Captain Howes ordered the ship's boats to be launched and towed behind the vessel on a line. Three of the four boats were successfully launched this way, and most of the crew were successfully evacuated, save only five men: Captain Howes, the chief engineer, the second mate, steward Al Rahles, and seaman Denny. As the boats were being launched, the crew saw a light from another ship, and desperately launched two distress rockets to ask for assistance. As the evacuation was going on, a wave broke over the deck and sucked Quartermaster (the seaman who actually steers the ship) Shielderup into the now-exposed side wheel where he was horribly mangled. At about 1:00 a.m. on Monday morning, the ship seemed to be going down so they cut the line to the boats. There was then no way off the Alaskan for the five men left on board.
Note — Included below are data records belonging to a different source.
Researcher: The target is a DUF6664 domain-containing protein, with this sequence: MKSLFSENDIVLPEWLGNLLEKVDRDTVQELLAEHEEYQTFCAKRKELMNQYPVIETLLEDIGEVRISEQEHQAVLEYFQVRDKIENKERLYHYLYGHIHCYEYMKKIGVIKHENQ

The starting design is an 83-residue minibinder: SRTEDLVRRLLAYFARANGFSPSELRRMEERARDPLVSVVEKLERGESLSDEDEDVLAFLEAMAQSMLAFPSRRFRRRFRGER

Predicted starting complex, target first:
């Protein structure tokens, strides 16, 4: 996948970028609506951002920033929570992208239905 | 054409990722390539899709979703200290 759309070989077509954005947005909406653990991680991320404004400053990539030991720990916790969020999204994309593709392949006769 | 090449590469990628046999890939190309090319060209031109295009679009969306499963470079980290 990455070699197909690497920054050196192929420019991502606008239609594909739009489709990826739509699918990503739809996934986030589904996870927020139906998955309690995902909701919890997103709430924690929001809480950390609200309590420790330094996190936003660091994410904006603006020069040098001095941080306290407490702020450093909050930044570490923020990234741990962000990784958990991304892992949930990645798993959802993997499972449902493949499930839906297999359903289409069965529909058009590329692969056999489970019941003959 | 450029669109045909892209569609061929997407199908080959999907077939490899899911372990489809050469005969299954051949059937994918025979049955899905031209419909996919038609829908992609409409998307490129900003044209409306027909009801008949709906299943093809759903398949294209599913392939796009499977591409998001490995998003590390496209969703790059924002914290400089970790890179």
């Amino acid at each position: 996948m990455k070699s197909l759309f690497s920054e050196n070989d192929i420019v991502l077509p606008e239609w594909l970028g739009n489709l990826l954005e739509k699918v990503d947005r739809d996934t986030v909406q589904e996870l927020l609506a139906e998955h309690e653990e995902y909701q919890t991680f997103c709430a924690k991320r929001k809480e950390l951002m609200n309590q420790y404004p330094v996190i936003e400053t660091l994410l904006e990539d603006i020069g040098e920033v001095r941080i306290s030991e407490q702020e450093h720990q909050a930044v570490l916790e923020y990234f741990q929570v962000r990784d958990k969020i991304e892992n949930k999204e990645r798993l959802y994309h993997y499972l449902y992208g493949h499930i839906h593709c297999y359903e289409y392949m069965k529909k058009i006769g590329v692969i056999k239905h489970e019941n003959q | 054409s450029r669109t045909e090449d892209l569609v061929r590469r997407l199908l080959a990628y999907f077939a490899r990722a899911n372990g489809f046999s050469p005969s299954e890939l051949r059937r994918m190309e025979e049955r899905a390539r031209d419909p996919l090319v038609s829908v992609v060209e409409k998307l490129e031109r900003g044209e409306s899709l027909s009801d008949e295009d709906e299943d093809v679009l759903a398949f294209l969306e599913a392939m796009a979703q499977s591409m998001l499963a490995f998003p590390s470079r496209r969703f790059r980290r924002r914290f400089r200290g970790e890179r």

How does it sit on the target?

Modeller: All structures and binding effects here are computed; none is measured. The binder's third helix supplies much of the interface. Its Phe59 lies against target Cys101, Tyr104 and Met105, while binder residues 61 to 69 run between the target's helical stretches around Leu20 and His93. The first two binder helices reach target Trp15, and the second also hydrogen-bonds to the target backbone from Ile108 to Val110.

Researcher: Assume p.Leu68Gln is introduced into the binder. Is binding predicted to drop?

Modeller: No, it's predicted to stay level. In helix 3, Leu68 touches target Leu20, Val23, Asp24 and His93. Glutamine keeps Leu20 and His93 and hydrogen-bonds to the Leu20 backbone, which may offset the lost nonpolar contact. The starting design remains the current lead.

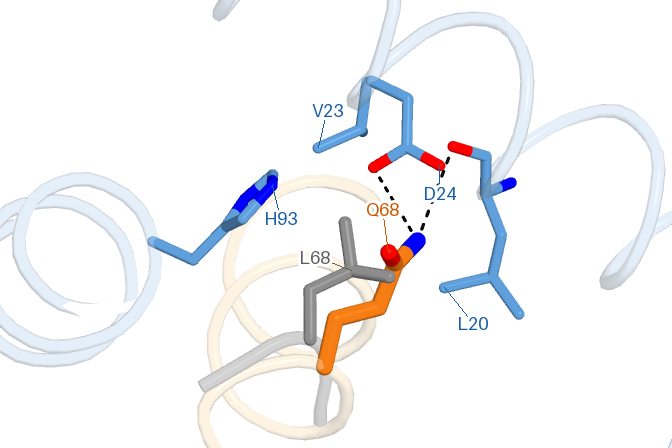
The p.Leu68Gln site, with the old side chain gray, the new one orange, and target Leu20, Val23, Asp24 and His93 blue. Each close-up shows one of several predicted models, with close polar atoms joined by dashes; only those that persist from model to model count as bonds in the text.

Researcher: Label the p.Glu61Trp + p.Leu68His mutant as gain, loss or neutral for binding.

The ship stayed afloat for about another hour and a half. Captain Howes and chief engineer Swain ended up clinging to a fragment of the deck. The pilot house floated by, with three men hanging on to it. Against the captain's advice, the chief struck out swimming for them, but never made it and was not seen again.

==Rescue of survivors==
The tug Vigilant, moving slowly because of her tow—a manned barge—had seen the Alaskans distress rockets, and arrived at the scene Monday evening, when she picked up the three men from the pilot house, and one living man and one dead from a life raft. Vigilant found Captain Howes still hanging on to the deck fragment, which had been gradually getting smaller as seas tore off pieces. He was taken on board after 33 hours in the water. Vigilant picked up the men from the first boat, with the ship's mate on board. A second boat reached shore, but the third boat was never seen again. Quartermaster Shieldrup was picked up alive, his leg nearly severed. He died a short while later and was buried at sea. News accounts said 21 people were lost, although there may have been undocumented stowaways drowned as well. The ship was insured for $200,000. Captain Howes and his remaining crew were later returned Astoria by the coastal passenger liner Columbia, also operated by O.R. & N.